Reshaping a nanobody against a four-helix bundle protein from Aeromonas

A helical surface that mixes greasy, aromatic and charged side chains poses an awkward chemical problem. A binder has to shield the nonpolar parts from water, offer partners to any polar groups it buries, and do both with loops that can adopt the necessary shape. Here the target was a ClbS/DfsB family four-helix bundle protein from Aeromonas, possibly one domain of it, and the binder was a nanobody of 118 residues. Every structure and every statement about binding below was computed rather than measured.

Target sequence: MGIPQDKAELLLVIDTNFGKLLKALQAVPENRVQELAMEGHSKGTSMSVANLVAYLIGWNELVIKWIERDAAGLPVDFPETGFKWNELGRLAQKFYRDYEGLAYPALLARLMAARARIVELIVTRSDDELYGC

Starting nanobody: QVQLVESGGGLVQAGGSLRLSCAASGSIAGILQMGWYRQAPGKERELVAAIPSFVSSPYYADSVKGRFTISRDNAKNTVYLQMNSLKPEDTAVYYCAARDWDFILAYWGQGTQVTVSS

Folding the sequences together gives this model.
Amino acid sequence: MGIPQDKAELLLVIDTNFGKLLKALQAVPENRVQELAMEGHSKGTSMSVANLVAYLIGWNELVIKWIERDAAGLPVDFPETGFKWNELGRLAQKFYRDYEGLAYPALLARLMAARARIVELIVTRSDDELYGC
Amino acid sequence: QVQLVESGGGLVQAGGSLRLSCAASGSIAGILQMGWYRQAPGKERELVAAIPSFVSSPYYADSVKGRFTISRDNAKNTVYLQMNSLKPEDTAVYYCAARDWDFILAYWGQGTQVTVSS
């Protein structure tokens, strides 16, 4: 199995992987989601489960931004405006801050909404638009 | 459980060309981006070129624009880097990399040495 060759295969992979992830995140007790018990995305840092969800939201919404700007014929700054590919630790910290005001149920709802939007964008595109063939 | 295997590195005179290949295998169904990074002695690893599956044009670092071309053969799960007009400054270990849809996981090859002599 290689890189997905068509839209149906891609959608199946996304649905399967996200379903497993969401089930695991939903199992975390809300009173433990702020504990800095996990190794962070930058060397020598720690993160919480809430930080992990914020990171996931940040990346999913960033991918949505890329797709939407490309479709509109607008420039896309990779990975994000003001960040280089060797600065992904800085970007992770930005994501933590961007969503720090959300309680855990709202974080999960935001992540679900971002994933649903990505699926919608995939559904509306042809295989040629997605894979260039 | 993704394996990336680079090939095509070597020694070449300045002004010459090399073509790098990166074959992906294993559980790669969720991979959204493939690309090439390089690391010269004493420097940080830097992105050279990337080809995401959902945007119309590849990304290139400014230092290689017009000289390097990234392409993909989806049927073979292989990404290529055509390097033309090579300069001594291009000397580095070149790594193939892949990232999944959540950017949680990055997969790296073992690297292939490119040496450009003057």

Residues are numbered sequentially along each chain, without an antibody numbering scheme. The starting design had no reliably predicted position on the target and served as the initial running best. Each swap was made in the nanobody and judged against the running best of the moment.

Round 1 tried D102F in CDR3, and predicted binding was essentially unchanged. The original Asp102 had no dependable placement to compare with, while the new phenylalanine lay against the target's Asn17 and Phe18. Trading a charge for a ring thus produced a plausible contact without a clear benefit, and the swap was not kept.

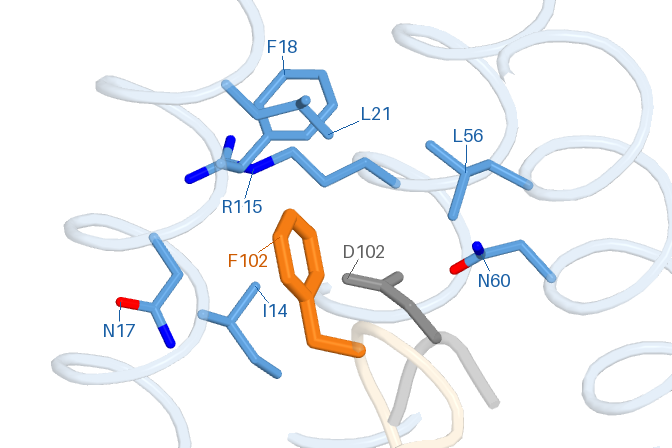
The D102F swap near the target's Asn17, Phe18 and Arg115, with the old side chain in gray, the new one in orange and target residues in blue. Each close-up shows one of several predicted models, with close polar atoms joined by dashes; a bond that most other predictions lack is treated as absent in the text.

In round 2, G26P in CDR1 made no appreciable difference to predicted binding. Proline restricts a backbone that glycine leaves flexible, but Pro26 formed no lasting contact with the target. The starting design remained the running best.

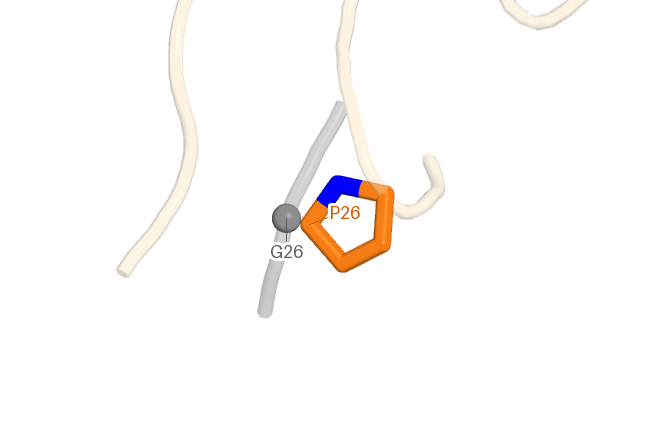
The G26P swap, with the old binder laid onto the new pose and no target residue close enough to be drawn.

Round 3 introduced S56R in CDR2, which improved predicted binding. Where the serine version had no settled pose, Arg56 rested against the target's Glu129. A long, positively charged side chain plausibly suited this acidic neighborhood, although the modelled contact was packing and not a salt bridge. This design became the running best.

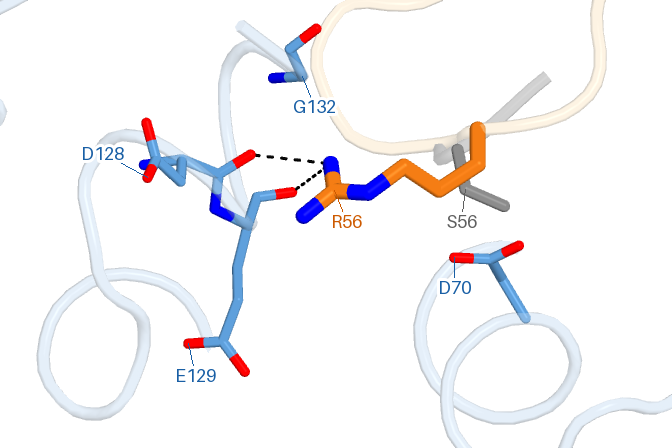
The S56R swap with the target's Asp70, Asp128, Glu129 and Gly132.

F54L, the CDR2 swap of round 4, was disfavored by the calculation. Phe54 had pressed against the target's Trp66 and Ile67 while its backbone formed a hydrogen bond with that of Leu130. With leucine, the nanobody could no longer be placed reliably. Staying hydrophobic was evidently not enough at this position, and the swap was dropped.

_ _ _ _ _

**ABOUT THIS TASK**
Write out each entry exactly; any pictures stay out of the copy.

**WRITTEN REPLY**
Reshaping a nanobody against a four-helix bundle protein from Aeromonas

A helical surface that mixes greasy, aromatic and charged side chains poses an awkward chemical problem. A binder has to shield the nonpolar parts from water, offer partners to any polar groups it buries, and do both with loops that can adopt the necessary shape. Here the target was a ClbS/DfsB family four-helix bundle protein from Aeromonas, possibly one domain of it, and the binder was a nanobody of 118 residues. Every structure and every statement about binding below was computed rather than measured.

Target sequence: MGIPQDKAELLLVIDTNFGKLLKALQAVPENRVQELAMEGHSKGTSMSVANLVAYLIGWNELVIKWIERDAAGLPVDFPETGFKWNELGRLAQKFYRDYEGLAYPALLARLMAARARIVELIVTRSDDELYGC

Starting nanobody: QVQLVESGGGLVQAGGSLRLSCAASGSIAGILQMGWYRQAPGKERELVAAIPSFVSSPYYADSVKGRFTISRDNAKNTVYLQMNSLKPEDTAVYYCAARDWDFILAYWGQGTQVTVSS

Folding the sequences together gives this model.
Amino acid sequence: MGIPQDKAELLLVIDTNFGKLLKALQAVPENRVQELAMEGHSKGTSMSVANLVAYLIGWNELVIKWIERDAAGLPVDFPETGFKWNELGRLAQKFYRDYEGLAYPALLARLMAARARIVELIVTRSDDELYGC
Amino acid sequence: QVQLVESGGGLVQAGGSLRLSCAASGSIAGILQMGWYRQAPGKERELVAAIPSFVSSPYYADSVKGRFTISRDNAKNTVYLQMNSLKPEDTAVYYCAARDWDFILAYWGQGTQVTVSS
């Protein structure tokens, strides 16, 4: 199995992987989601489960931004405006801050909404638009 | 459980060309981006070129624009880097990399040495 060759295969992979992830995140007790018990995305840092969800939201919404700007014929700054590919630790910290005001149920709802939007964008595109063939 | 295997590195005179290949295998169904990074002695690893599956044009670092071309053969799960007009400054270990849809996981090859002599 290689890189997905068509839209149906891609959608199946996304649905399967996200379903497993969401089930695991939903199992975390809300009173433990702020504990800095996990190794962070930058060397020598720690993160919480809430930080992990914020990171996931940040990346999913960033991918949505890329797709939407490309479709509109607008420039896309990779990975994000003001960040280089060797600065992904800085970007992770930005994501933590961007969503720090959300309680855990709202974080999960935001992540679900971002994933649903990505699926919608995939559904509306042809295989040629997605894979260039 | 993704394996990336680079090939095509070597020694070449300045002004010459090399073509790098990166074959992906294993559980790669969720991979959204493939690309090439390089690391010269004493420097940080830097992105050279990337080809995401959902945007119309590849990304290139400014230092290689017009000289390097990234392409993909989806049927073979292989990404290529055509390097033309090579300069001594291009000397580095070149790594193939892949990232999944959540950017949680990055997969790296073992690297292939490119040496450009003057």

Residues are numbered sequentially along each chain, without an antibody numbering scheme. The starting design had no reliably predicted position on the target and served as the initial running best. Each swap was made in the nanobody and judged against the running best of the moment.

Round 1 tried D102F in CDR3, and predicted binding was essentially unchanged. The original Asp102 had no dependable placement to compare with, while the new phenylalanine lay against the target's Asn17 and Phe18. Trading a charge for a ring thus produced a plausible contact without a clear benefit, and the swap was not kept.

The D102F swap near the target's Asn17, Phe18 and Arg115, with the old side chain in gray, the new one in orange and target residues in blue. Each close-up shows one of several predicted models, with close polar atoms joined by dashes; a bond that most other predictions lack is treated as absent in the text.

In round 2, G26P in CDR1 made no appreciable difference to predicted binding. Proline restricts a backbone that glycine leaves flexible, but Pro26 formed no lasting contact with the target. The starting design remained the running best.

The G26P swap, with the old binder laid onto the new pose and no target residue close enough to be drawn.

Round 3 introduced S56R in CDR2, which improved predicted binding. Where the serine version had no settled pose, Arg56 rested against the target's Glu129. A long, positively charged side chain plausibly suited this acidic neighborhood, although the modelled contact was packing and not a salt bridge. This design became the running best.

The S56R swap with the target's Asp70, Asp128, Glu129 and Gly132.

F54L, the CDR2 swap of round 4, was disfavored by the calculation. Phe54 had pressed against the target's Trp66 and Ile67 while its backbone formed a hydrogen bond with that of Leu130. With leucine, the nanobody could no longer be placed reliably. Staying hydrophobic was evidently not enough at this position, and the swap was dropped.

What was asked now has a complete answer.